I benchmarked performance with this external USB3 harddisk:
Bus 002 Device 003: ID 8564:7000 Transcend Information, Inc. StoreJet 25H3
Both the USB port of the motherboard as the PCI-e one detect it as SuperSpeed successfully. The performance difference is interesting though!
Tested with:
fio --name TEST --eta-newline=5s --filename=/dev/sda --direct=1 --rw=read --bs=64k --ioengine=libaio --iodepth=64 --runtime=120 --numjobs=4 --group_reporting --readonly
Output for PCI-e USB3 adapter connected through M.2 adapter (VIA Technologies, Inc. VL805/806 xHCI USB 3.0 Controller):
TEST: (groupid=0, jobs=4): err= 0: pid=1487: Mon Sep 13 15:23:05 2021
read: IOPS=3517, BW=220MiB/s (230MB/s)(25.8GiB/120011msec)
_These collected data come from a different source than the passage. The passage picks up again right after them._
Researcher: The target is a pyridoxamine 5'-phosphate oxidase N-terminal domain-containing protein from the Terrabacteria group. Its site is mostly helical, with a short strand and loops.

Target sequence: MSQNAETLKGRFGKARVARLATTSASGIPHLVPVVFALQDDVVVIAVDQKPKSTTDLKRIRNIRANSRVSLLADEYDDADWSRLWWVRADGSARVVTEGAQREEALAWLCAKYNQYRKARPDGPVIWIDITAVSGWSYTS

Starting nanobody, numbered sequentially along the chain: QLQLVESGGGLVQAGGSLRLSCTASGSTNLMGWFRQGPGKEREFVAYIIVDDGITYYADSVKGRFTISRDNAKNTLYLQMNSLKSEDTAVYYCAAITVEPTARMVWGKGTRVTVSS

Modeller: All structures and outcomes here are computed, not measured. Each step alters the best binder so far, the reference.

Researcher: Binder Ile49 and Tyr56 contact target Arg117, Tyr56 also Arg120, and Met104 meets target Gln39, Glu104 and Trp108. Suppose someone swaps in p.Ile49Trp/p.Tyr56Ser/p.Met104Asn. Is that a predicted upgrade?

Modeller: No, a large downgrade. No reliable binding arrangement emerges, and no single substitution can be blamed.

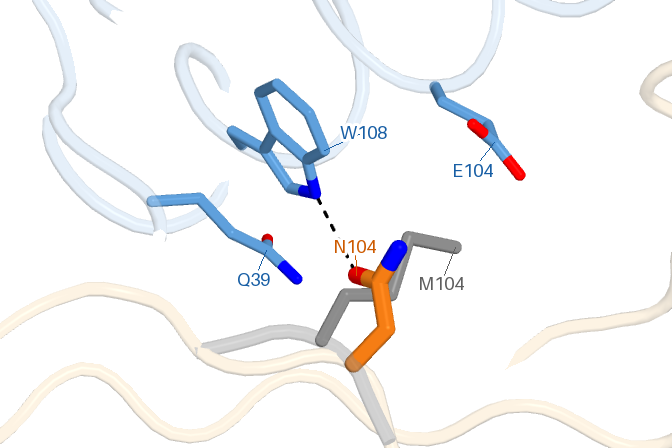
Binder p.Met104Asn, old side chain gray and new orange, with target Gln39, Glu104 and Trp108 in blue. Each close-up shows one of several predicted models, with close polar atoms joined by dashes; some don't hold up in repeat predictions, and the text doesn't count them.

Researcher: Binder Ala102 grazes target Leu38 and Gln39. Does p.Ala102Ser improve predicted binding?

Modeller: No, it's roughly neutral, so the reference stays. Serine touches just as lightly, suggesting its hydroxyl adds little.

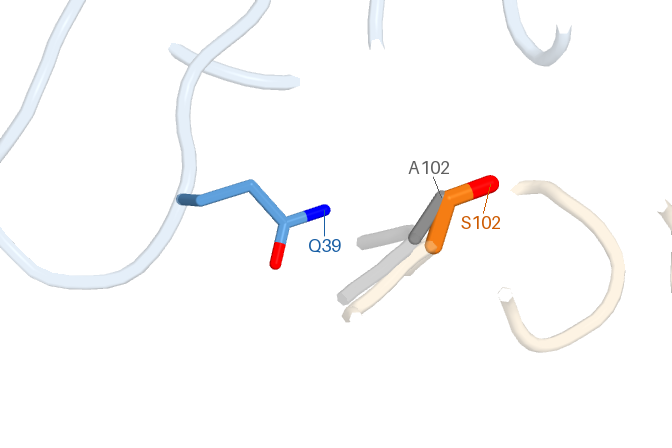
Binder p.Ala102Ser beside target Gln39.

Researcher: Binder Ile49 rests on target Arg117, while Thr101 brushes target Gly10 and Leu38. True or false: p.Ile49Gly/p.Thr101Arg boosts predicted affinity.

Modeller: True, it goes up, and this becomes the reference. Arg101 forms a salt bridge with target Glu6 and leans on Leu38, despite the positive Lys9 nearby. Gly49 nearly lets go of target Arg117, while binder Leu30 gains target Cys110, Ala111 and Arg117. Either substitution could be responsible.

slat (usec): min=20, max=178392, avg=1122.59, stdev=4427.52
clat (usec): min=931, max=257180, avg=71546.86, stdev=17858.04
lat (msec): min=10, max=261, avg=72.67, stdev=17.58
clat percentiles (msec):
| 1.00th=[ 51], 5.00th=[ 52], 10.00th=[ 67], 20.00th=[ 67],
| 30.00th=[ 67], 40.00th=[ 68], 50.00th=[ 68], 60.00th=[ 68],
| 70.00th=[ 68], 80.00th=[ 69], 90.00th=[ 71], 95.00th=[ 125],
| 99.00th=[ 142], 99.50th=[ 146], 99.90th=[ 224], 99.95th=[ 228],
| 99.99th=[ 257]
bw ( KiB/s): min=82560, max=246252, per=99.99%, avg=225075.11, stdev=9666.10, samples=956
iops : min= 1290, max= 3844, avg=3515.61, stdev=151.01, samples=956
lat (usec) : 1000=0.01%
lat (msec) : 2=0.01%, 10=0.01%, 20=0.01%, 50=0.08%, 100=92.80%
lat (msec) : 250=7.10%, 500=0.01%
cpu : usr=1.41%, sys=2.72%, ctx=34982, majf=0, minf=4217
IO depths : 1=0.1%, 2=0.1%, 4=0.1%, 8=0.1%, 16=0.1%, 32=0.1%, >=64=99.9%
submit : 0=0.0%, 4=100.0%, 8=0.0%, 16=0.0%, 32=0.0%, 64=0.0%, >=64=0.0%
complete : 0=0.0%, 4=100.0%, 8=0.0%, 16=0.0%, 32=0.0%, 64=0.1%, >=64=0.0%
issued rwts: total=422095,0,0,0 short=0,0,0,0 dropped=0,0,0,0
latency : target=0, window=0, percentile=100.00%, depth=64
Run status group 0 (all jobs):
READ: bw=220MiB/s (230MB/s), 220MiB/s-220MiB/s (230MB/s-230MB/s), io=25.8GiB (27.7GB), run=120011-120011msec
Disk stats (read/write):
sda: ios=26352/0, merge=395075/0, ticks=237462/0, in_queue=237462, util=100.00%
Output for motherboard USB3 (ASMedia Technology Inc. ASM1042A USB 3.0 Host Controller):
TEST: (groupid=0, jobs=4): err= 0: pid=1516: Mon Sep 13 15:25:57 2021
read: IOPS=1543, BW=96.5MiB/s (101MB/s)(11.3GiB/120009msec)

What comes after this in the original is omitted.